**Task description:** Please state how many lines in the records below contain the word "QVQLQESGGGLVQAGGSLRLSCAASGRTSSNYVMGWFRQAPGKEREFVATVRLKLGLIVYADFVKGRFTLSRDNAKNMVYLQMNSLKPEDTAVYYCGAKRGGGLSRDFSPDVYWGQGTQVTVSS"; the answer should be a number and nothing else.

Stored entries

···

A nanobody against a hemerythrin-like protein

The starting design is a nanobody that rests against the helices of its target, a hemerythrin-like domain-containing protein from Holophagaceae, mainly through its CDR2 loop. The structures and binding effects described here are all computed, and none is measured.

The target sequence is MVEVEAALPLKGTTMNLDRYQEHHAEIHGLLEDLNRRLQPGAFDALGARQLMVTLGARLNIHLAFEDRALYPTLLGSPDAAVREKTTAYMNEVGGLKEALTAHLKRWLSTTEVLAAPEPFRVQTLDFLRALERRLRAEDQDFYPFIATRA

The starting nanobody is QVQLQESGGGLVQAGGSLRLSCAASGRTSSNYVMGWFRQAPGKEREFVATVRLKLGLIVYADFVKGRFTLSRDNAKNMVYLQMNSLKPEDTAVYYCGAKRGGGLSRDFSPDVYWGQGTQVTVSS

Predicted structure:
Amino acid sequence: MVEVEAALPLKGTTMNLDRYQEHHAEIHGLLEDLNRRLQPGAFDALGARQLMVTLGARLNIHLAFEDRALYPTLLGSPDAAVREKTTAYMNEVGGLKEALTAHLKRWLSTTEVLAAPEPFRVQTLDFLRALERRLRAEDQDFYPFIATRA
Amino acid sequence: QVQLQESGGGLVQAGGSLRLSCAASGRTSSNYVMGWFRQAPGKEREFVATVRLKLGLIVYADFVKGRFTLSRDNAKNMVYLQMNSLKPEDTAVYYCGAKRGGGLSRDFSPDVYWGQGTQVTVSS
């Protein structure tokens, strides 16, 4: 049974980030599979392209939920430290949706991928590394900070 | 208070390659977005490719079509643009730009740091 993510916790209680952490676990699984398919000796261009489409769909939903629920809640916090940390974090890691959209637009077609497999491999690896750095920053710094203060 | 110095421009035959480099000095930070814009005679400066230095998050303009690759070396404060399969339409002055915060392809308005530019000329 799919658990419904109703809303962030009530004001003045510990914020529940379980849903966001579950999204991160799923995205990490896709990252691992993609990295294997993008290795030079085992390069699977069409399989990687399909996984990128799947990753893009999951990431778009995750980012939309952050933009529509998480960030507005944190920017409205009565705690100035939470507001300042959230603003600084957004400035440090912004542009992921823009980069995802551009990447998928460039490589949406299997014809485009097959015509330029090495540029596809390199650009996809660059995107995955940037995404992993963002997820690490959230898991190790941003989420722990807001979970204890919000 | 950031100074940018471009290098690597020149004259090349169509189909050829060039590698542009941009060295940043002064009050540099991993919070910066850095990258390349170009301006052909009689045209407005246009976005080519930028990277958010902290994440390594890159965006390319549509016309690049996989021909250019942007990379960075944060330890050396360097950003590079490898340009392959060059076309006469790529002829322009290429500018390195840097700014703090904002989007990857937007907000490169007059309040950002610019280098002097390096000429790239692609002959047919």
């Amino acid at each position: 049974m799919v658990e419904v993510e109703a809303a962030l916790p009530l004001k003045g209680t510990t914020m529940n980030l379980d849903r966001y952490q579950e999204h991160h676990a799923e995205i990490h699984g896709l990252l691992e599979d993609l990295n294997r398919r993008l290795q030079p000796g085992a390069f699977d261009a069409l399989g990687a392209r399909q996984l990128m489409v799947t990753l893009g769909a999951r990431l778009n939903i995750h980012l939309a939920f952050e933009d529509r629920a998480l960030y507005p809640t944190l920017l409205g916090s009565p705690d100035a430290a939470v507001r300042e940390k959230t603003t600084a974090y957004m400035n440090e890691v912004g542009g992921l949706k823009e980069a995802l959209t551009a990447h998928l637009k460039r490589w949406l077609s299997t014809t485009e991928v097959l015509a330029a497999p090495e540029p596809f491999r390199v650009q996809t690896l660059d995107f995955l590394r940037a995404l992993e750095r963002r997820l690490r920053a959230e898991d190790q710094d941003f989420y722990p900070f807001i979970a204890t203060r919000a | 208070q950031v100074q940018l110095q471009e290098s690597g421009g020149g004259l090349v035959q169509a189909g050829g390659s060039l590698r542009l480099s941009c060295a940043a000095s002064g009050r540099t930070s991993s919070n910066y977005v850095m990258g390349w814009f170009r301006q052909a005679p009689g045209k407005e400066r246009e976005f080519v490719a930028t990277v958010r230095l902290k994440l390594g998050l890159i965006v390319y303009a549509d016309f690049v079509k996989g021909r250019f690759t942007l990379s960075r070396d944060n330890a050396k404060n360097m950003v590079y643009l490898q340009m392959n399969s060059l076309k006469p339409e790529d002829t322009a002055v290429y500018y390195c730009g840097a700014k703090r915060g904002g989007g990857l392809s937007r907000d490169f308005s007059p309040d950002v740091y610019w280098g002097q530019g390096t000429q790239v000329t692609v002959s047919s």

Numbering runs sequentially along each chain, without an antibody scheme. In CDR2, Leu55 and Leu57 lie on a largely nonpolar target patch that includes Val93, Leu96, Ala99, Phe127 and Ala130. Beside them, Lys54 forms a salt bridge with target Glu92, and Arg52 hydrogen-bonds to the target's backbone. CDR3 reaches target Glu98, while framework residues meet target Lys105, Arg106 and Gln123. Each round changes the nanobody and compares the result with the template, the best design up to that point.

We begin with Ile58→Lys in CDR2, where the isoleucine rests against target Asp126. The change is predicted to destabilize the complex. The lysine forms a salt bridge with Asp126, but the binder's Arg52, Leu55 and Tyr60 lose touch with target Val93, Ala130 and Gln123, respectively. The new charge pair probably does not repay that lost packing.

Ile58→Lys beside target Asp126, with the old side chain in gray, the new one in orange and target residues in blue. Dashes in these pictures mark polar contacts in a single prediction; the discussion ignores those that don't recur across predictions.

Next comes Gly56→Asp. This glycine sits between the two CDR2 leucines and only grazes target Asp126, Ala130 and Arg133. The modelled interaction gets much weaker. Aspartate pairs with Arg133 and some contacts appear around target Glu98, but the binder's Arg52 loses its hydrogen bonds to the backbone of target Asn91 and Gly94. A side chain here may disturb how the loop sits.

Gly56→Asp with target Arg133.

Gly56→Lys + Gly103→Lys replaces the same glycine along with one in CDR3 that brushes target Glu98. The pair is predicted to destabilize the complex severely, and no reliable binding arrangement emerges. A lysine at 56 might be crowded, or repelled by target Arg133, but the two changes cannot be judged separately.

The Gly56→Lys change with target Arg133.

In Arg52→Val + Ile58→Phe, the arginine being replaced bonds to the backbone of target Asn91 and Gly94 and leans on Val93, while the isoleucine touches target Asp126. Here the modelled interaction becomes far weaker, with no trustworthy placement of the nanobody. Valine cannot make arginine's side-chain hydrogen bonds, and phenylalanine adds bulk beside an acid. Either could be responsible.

···

**Answer box:** 2